Adam Silver doubles down on expansion plans as the NBA Cup struggles to define its place in a crowded, exhausting season.
ETHAN MILLER
Alberto Clemente
Update:

The NBA Cup has gone from a promising novelty to a tournament struggling for relevance, particularly since the Los Angeles Lakers won the inaugural edition and up to the current third installment. Its prestige has steadily eroded, and players themselves seem unsure what to make of it, drifting with the current: if they are still alive and reach the knockout rounds, its importance suddenly peaks; if they are eliminated earlier than expected, they insist it was never that big a deal. Adam Silver, however, remains determined to inject interest into what is almost unanimously considered a tedious regular season. He continues to roll out new ideas – the Paris Games, the controversial All-Star format change – while gathering a constellation of former stars in Las Vegas to give the Cup some cachet. As usual, he also addressed the media, and this time he left few people unmoved.

The commissioner who succeeded the legendary David Stern, known for his magnetic delivery and his knack for sidestepping awkward topics, sometimes more successfully than others, tackled the defining issue of recent years: domestic expansion. That is, the future shape of the league itself, not the NBA’s ventures in Europe or its global reach. Expansion has been in the works for years, and Silver has now put a clear date on when news will arrive: 2026. In other words, it will not be long before the NBA confirms when new franchises will join, following a model the league has used several times in its history.

Silver also offered clues about where that expansion could land, pointing to one entirely new market and another with deep roots in the game. The first is Las Vegas, the city of gambling and spectacle, which the NBA has already embraced through the NBA Cup. It has been a convenient testing ground to deepen ties and assess whether the relationship could go further, or whether the T-Mobile Arena will remain just the home of an early-season tournament that wraps up in December. Las Vegas has glamour, represents a huge market compared with some existing destinations, and would be attractive to players. It is also very much to Silver’s taste. “I have no doubt that Las Vegas could support an NBA team,” he said.

The second possibility feels almost like a popular demand and a gift to nostalgic fans: Seattle. A city synonymous with basketball, it was home for decades to the Seattle SuperSonics, champions in 1979 and a cultural touchstone for the league.
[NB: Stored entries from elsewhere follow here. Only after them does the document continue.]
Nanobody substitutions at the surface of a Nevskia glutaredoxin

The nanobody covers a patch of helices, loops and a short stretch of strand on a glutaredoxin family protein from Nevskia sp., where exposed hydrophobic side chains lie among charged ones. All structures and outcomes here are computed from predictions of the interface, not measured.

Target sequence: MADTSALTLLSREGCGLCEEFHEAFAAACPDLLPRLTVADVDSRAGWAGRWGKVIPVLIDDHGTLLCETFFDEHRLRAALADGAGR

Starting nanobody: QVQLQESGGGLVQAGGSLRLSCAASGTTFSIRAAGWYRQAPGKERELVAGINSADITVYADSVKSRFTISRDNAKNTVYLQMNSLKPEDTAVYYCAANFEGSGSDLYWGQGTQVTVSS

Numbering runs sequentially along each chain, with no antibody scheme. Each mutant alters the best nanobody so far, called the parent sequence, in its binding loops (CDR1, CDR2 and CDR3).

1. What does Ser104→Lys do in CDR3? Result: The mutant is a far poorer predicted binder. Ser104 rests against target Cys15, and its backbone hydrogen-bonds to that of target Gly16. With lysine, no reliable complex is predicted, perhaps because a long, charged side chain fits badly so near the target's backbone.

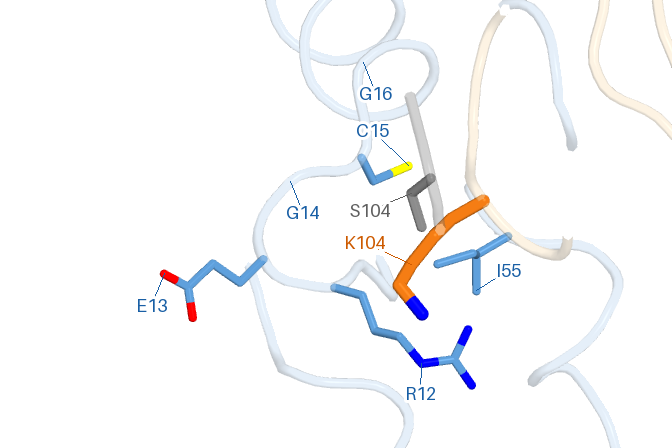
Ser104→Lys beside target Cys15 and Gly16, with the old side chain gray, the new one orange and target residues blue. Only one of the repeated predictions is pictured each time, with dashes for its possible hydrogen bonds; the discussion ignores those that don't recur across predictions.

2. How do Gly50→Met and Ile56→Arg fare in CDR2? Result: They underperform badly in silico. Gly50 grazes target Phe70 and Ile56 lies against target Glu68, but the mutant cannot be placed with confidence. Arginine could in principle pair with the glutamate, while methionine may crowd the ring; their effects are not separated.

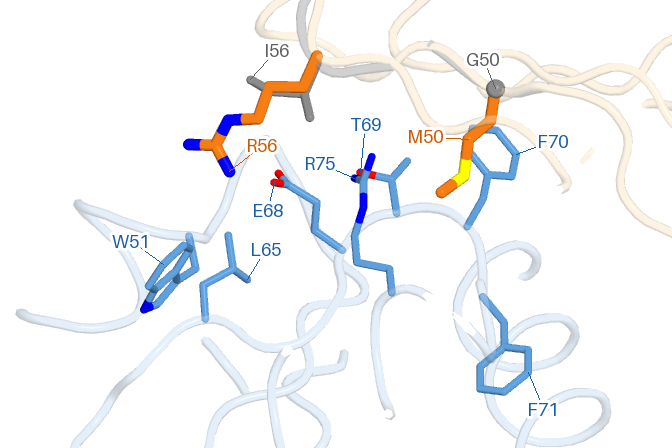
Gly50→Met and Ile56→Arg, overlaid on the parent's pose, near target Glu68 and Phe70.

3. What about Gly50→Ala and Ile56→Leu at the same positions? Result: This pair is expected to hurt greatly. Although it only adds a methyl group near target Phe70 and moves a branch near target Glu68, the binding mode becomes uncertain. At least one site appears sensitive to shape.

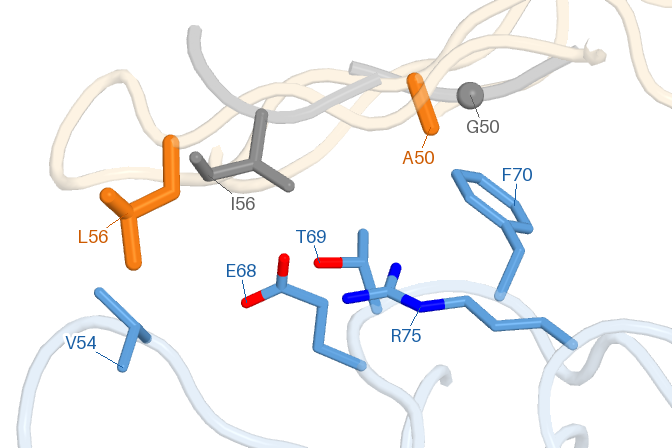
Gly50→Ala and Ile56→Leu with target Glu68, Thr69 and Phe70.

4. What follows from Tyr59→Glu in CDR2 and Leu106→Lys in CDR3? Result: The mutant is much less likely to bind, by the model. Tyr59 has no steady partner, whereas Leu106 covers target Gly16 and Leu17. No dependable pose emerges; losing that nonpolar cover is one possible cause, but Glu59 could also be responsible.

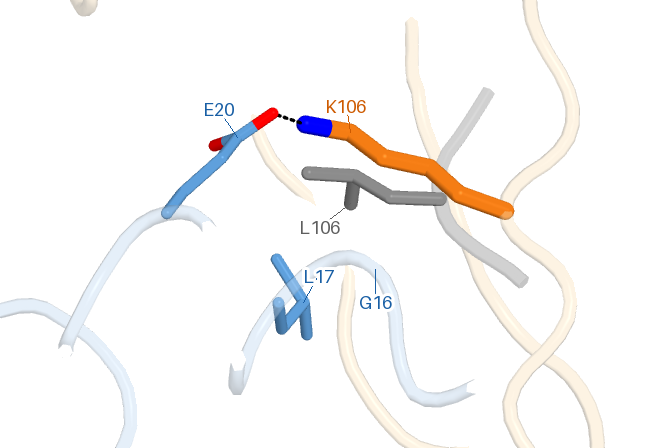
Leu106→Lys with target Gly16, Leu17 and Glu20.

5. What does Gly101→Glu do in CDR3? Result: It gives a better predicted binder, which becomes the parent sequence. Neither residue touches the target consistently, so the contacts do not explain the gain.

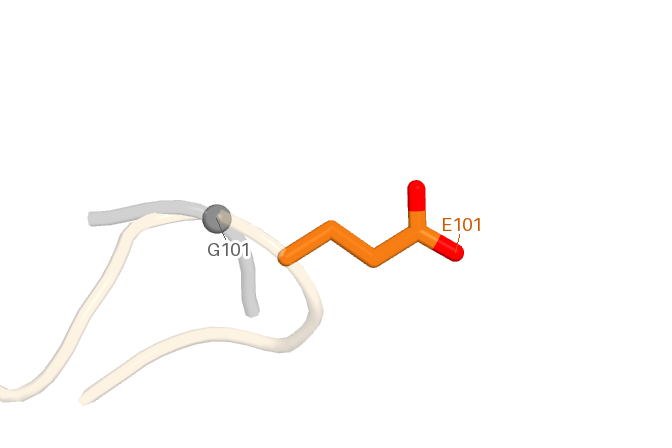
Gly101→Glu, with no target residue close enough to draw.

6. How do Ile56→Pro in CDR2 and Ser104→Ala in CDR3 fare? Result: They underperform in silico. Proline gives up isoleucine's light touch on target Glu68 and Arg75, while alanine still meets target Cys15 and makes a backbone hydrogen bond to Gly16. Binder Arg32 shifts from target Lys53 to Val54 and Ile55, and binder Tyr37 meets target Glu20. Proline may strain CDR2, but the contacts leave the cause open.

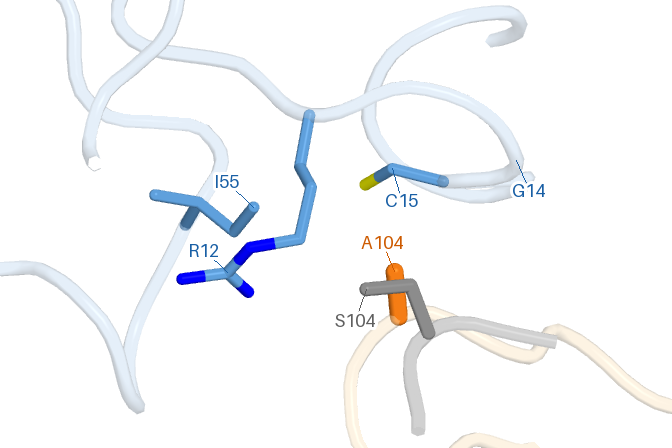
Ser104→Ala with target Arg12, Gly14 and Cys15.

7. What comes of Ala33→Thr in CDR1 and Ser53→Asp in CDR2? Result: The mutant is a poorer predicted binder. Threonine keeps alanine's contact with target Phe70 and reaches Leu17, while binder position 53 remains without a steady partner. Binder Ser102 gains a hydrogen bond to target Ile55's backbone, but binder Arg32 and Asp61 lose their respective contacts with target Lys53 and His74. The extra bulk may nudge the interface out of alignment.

The Oklahoma City Thunder inherited that history after the relocation, and how that legacy would be handled remains an open question. So too does the possibility of realigning conferences if teams move from West to East or vice versa, and whether expanding from 30 to 32 franchises would mean more or fewer games in an already punishing schedule. There are still many unknowns, but what was once whispered now sounds increasingly plausible. Silver has said as much. And in 2026, we will know more.